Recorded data
[Start of Attachment]

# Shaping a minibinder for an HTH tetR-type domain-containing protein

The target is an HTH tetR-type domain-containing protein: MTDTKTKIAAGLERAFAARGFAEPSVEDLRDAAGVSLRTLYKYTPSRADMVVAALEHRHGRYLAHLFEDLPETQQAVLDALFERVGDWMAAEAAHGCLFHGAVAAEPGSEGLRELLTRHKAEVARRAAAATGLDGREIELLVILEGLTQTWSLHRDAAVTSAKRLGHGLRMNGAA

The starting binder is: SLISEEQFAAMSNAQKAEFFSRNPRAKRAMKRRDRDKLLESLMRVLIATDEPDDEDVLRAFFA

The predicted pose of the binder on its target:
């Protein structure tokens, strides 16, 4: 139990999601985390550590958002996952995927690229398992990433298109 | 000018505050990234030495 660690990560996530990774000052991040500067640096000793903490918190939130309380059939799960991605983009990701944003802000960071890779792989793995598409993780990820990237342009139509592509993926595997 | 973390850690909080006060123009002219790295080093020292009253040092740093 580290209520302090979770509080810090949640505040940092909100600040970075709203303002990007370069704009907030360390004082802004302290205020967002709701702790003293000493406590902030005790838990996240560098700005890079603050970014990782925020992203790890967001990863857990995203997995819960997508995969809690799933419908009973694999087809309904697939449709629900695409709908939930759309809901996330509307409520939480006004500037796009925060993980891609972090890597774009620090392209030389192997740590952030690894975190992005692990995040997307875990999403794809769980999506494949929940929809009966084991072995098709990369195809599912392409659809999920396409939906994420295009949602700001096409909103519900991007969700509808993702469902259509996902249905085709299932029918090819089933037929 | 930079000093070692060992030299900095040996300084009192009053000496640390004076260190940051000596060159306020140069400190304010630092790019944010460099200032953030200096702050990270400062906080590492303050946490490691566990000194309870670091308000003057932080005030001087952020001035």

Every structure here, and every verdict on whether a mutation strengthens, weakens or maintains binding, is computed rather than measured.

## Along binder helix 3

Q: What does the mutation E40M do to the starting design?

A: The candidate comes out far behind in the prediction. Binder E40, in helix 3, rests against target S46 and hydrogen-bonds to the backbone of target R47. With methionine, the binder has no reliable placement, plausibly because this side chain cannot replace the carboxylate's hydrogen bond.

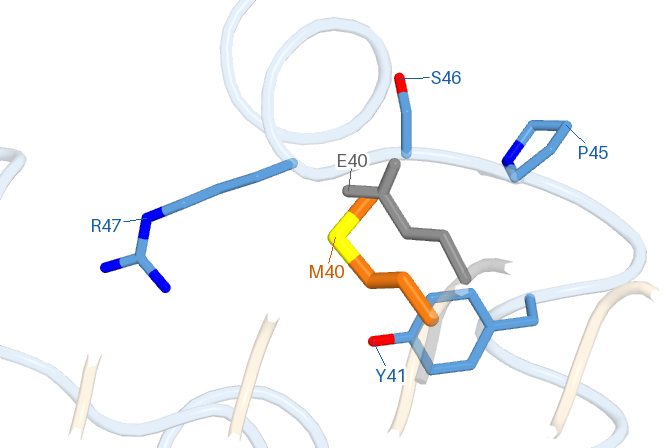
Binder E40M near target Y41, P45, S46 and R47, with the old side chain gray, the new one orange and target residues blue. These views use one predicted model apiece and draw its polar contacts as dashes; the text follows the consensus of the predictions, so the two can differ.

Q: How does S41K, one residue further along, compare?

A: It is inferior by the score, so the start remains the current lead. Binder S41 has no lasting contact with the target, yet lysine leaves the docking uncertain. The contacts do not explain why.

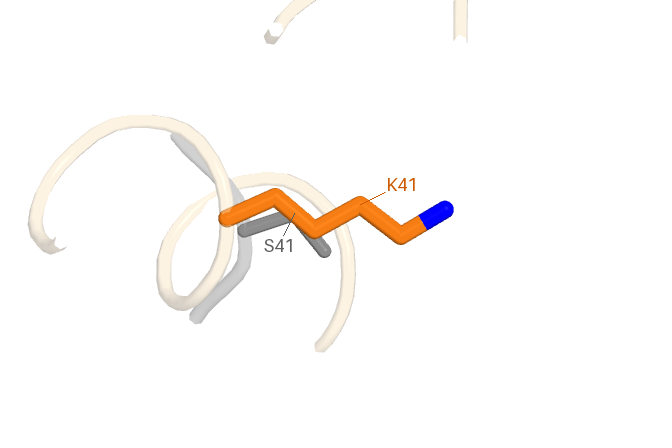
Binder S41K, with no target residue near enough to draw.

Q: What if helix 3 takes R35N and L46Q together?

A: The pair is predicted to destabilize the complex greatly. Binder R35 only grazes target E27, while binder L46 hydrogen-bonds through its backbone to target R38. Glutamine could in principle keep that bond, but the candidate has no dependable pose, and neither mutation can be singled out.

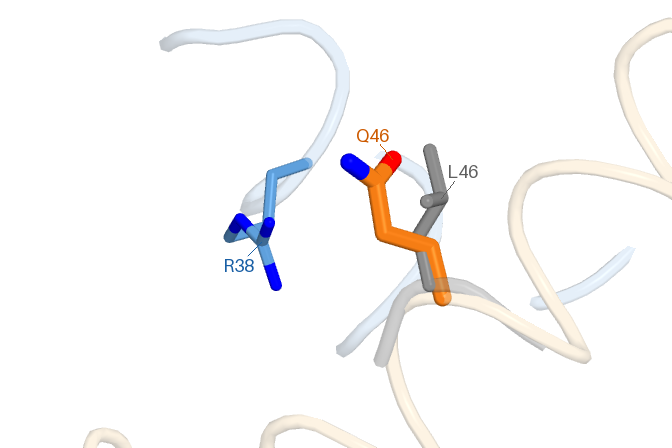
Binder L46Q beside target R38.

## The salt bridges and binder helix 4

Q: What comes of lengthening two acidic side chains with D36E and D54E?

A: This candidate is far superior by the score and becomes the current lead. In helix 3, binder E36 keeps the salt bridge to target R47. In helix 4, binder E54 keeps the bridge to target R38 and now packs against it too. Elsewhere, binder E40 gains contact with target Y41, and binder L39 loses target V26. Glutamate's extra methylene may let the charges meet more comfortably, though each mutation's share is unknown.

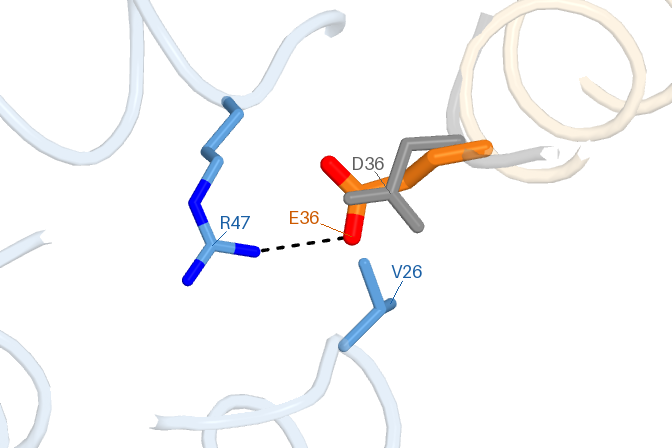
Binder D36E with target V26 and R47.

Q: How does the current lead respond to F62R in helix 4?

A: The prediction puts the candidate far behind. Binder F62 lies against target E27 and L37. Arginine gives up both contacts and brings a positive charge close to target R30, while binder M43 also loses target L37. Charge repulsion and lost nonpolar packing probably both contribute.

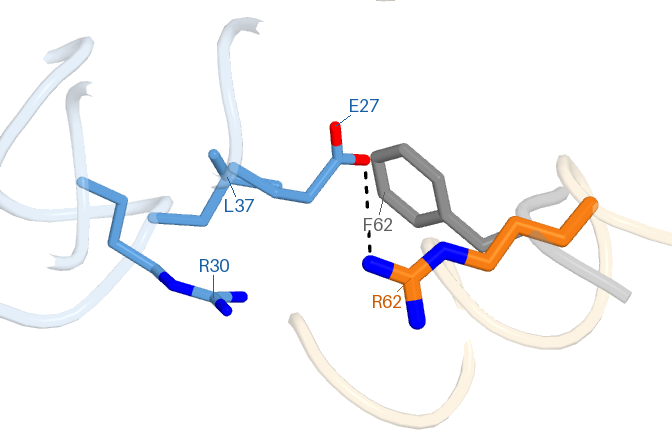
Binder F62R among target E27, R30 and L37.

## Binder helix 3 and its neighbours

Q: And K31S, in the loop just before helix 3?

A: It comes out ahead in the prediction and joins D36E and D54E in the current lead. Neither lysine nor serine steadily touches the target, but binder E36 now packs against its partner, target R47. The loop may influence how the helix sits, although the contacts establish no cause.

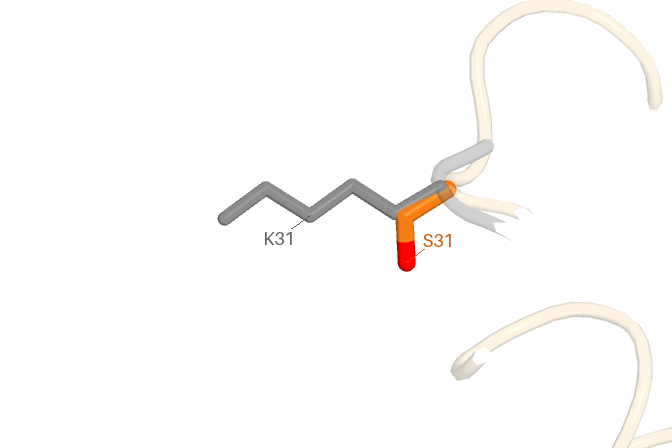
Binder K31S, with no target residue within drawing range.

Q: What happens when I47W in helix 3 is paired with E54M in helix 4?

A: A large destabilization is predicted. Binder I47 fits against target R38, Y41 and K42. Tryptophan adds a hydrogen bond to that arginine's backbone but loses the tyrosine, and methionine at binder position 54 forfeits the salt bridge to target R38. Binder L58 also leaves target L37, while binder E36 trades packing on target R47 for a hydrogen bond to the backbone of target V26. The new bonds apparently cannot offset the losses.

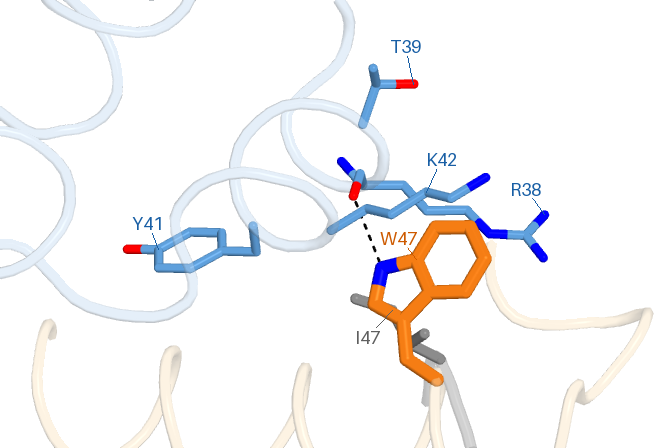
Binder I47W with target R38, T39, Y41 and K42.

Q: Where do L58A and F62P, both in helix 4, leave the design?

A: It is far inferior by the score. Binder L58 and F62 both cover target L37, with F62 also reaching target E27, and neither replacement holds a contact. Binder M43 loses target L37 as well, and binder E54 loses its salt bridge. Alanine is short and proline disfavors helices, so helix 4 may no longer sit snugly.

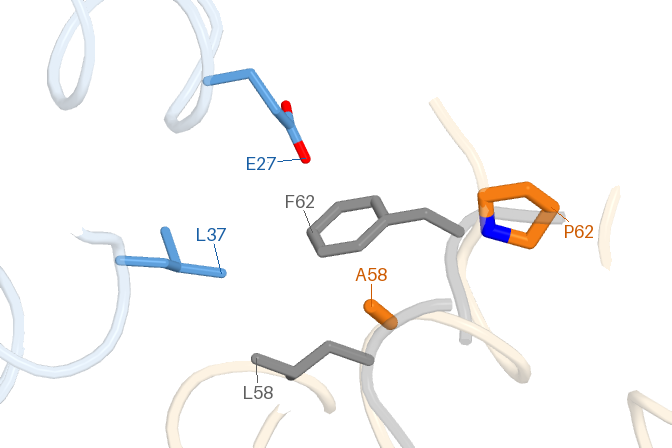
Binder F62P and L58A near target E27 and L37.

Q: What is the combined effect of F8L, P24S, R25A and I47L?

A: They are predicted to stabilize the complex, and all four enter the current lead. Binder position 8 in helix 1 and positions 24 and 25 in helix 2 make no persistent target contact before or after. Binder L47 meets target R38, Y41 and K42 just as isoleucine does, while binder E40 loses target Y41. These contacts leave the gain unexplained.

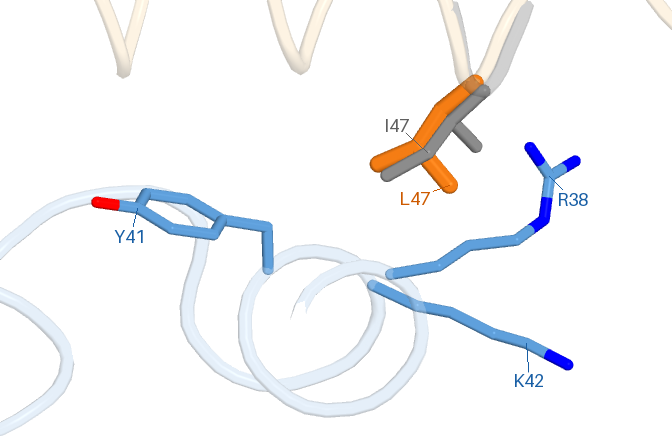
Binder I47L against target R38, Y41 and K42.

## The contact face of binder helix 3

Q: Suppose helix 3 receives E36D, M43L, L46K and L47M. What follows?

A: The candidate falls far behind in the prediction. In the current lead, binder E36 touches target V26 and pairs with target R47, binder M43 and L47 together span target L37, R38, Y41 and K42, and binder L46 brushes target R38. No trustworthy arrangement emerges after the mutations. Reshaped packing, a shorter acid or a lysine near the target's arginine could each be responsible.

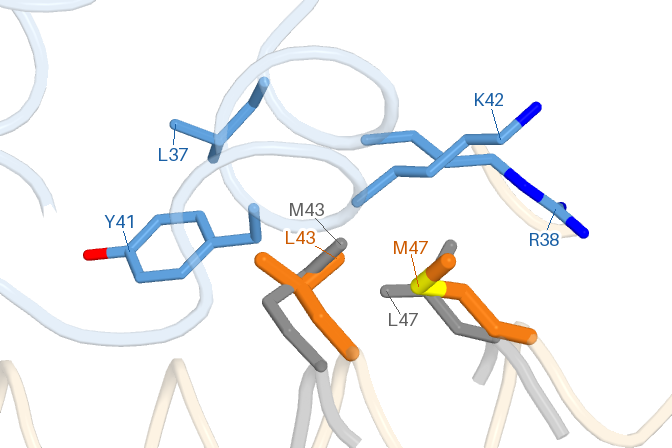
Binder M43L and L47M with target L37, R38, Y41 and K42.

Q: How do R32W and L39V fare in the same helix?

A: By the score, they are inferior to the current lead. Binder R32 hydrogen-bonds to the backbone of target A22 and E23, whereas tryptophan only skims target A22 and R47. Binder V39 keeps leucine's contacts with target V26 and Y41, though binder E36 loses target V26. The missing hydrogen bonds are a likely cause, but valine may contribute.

[End of Attachment]
[Start of Attachment]

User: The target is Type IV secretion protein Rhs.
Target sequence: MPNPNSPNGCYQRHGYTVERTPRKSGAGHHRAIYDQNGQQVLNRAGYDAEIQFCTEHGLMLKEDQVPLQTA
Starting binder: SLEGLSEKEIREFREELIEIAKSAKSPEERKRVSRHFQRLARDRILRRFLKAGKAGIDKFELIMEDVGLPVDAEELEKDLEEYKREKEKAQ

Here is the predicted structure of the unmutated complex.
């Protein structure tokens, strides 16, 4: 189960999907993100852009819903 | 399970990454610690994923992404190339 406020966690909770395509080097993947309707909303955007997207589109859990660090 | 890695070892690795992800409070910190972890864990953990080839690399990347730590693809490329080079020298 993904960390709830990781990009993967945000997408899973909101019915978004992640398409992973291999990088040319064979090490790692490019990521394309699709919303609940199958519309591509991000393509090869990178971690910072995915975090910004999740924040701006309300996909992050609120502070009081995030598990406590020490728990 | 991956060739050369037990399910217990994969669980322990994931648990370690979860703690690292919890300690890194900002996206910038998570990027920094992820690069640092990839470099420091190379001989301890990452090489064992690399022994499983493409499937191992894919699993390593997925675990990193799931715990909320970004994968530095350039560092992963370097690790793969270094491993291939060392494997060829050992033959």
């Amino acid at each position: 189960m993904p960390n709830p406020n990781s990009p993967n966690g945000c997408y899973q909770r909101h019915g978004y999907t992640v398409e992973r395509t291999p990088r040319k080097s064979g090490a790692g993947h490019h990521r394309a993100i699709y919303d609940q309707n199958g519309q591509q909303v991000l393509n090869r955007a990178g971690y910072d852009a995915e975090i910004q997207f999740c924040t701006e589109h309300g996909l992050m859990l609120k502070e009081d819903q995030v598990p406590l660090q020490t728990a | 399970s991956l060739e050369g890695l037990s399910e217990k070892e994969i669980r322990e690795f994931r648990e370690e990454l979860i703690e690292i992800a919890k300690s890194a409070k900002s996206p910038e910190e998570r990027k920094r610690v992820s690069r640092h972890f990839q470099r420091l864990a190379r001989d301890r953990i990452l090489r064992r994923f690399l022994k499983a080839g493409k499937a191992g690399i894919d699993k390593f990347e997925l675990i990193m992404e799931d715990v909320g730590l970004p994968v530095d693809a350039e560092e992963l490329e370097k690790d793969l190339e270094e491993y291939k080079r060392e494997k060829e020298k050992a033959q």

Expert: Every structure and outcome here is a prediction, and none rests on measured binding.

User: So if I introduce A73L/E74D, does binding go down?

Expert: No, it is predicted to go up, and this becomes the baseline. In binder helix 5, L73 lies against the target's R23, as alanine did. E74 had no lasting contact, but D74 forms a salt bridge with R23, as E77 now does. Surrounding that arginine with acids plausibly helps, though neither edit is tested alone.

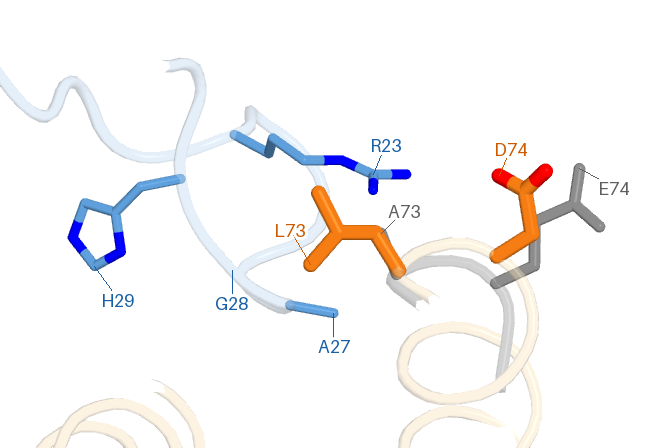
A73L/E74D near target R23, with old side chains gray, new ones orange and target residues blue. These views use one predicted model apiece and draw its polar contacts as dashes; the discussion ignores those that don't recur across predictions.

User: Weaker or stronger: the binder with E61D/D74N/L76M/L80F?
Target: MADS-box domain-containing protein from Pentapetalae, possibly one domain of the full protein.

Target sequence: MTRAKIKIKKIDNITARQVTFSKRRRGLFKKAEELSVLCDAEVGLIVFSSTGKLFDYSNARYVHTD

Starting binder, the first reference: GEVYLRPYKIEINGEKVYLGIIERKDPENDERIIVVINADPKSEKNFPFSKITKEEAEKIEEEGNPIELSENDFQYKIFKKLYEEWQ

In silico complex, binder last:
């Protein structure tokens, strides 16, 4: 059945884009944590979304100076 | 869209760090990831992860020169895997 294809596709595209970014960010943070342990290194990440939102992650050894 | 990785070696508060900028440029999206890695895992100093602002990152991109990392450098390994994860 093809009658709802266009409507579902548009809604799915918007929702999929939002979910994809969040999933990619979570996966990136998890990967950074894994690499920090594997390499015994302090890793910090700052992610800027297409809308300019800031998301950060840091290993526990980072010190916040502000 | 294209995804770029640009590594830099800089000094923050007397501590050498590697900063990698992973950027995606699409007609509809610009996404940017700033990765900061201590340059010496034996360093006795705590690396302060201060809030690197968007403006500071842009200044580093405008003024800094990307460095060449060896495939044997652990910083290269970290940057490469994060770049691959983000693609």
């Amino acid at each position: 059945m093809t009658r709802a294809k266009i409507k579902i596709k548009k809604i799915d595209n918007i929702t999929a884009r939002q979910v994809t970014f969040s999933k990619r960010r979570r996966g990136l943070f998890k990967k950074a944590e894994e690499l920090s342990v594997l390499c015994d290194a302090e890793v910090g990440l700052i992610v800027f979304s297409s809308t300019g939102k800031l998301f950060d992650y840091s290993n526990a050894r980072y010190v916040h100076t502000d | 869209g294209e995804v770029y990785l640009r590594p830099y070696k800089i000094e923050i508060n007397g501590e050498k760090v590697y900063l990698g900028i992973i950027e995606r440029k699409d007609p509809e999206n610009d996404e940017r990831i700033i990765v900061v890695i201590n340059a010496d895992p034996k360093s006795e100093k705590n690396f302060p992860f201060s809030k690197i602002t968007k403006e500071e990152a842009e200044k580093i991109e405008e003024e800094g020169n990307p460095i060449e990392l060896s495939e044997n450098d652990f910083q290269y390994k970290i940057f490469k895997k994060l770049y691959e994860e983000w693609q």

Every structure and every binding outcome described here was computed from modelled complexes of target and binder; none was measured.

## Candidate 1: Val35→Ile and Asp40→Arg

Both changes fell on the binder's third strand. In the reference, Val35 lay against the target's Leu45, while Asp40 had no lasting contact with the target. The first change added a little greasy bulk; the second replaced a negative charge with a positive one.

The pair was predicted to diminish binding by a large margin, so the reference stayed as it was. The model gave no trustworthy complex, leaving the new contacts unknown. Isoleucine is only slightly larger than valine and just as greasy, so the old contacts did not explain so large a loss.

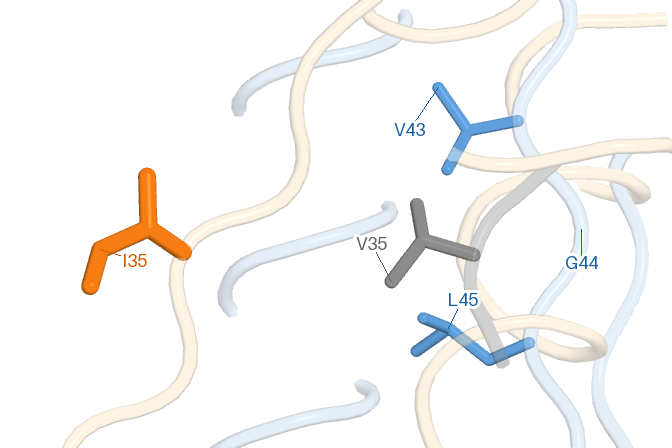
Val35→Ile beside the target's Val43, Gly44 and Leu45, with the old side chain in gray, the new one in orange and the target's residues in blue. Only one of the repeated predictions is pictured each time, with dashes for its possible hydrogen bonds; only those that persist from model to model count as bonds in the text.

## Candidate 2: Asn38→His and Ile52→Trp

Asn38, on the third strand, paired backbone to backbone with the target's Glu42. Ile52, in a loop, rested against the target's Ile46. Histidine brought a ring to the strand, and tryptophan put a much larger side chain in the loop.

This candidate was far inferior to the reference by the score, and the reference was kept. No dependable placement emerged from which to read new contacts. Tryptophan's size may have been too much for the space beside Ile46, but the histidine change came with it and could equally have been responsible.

[End of Attachment]

EXERCISE GOAL
Would you transcribe the lines above exactly, going from the line bearing "Binder F62R among target E27, R30 and L37." through the line bearing "Q: What is the", and drop the pictures from the copy?

REPLY
Binder F62R among target E27, R30 and L37.

## Binder helix 3 and its neighbours

Q: And K31S, in the loop just before helix 3?

A: It comes out ahead in the prediction and joins D36E and D54E in the current lead. Neither lysine nor serine steadily touches the target, but binder E36 now packs against its partner, target R47. The loop may influence how the helix sits, although the contacts establish no cause.

Binder K31S, with no target residue within drawing range.

Q: What happens when I47W in helix 3 is paired with E54M in helix 4?

A: A large destabilization is predicted. Binder I47 fits against target R38, Y41 and K42. Tryptophan adds a hydrogen bond to that arginine's backbone but loses the tyrosine, and methionine at binder position 54 forfeits the salt bridge to target R38. Binder L58 also leaves target L37, while binder E36 trades packing on target R47 for a hydrogen bond to the backbone of target V26. The new bonds apparently cannot offset the losses.

Binder I47W with target R38, T39, Y41 and K42.

Q: Where do L58A and F62P, both in helix 4, leave the design?

A: It is far inferior by the score. Binder L58 and F62 both cover target L37, with F62 also reaching target E27, and neither replacement holds a contact. Binder M43 loses target L37 as well, and binder E54 loses its salt bridge. Alanine is short and proline disfavors helices, so helix 4 may no longer sit snugly.

Binder F62P and L58A near target E27 and L37.

Q: What is the combined effect of F8L, P24S, R25A and I47L?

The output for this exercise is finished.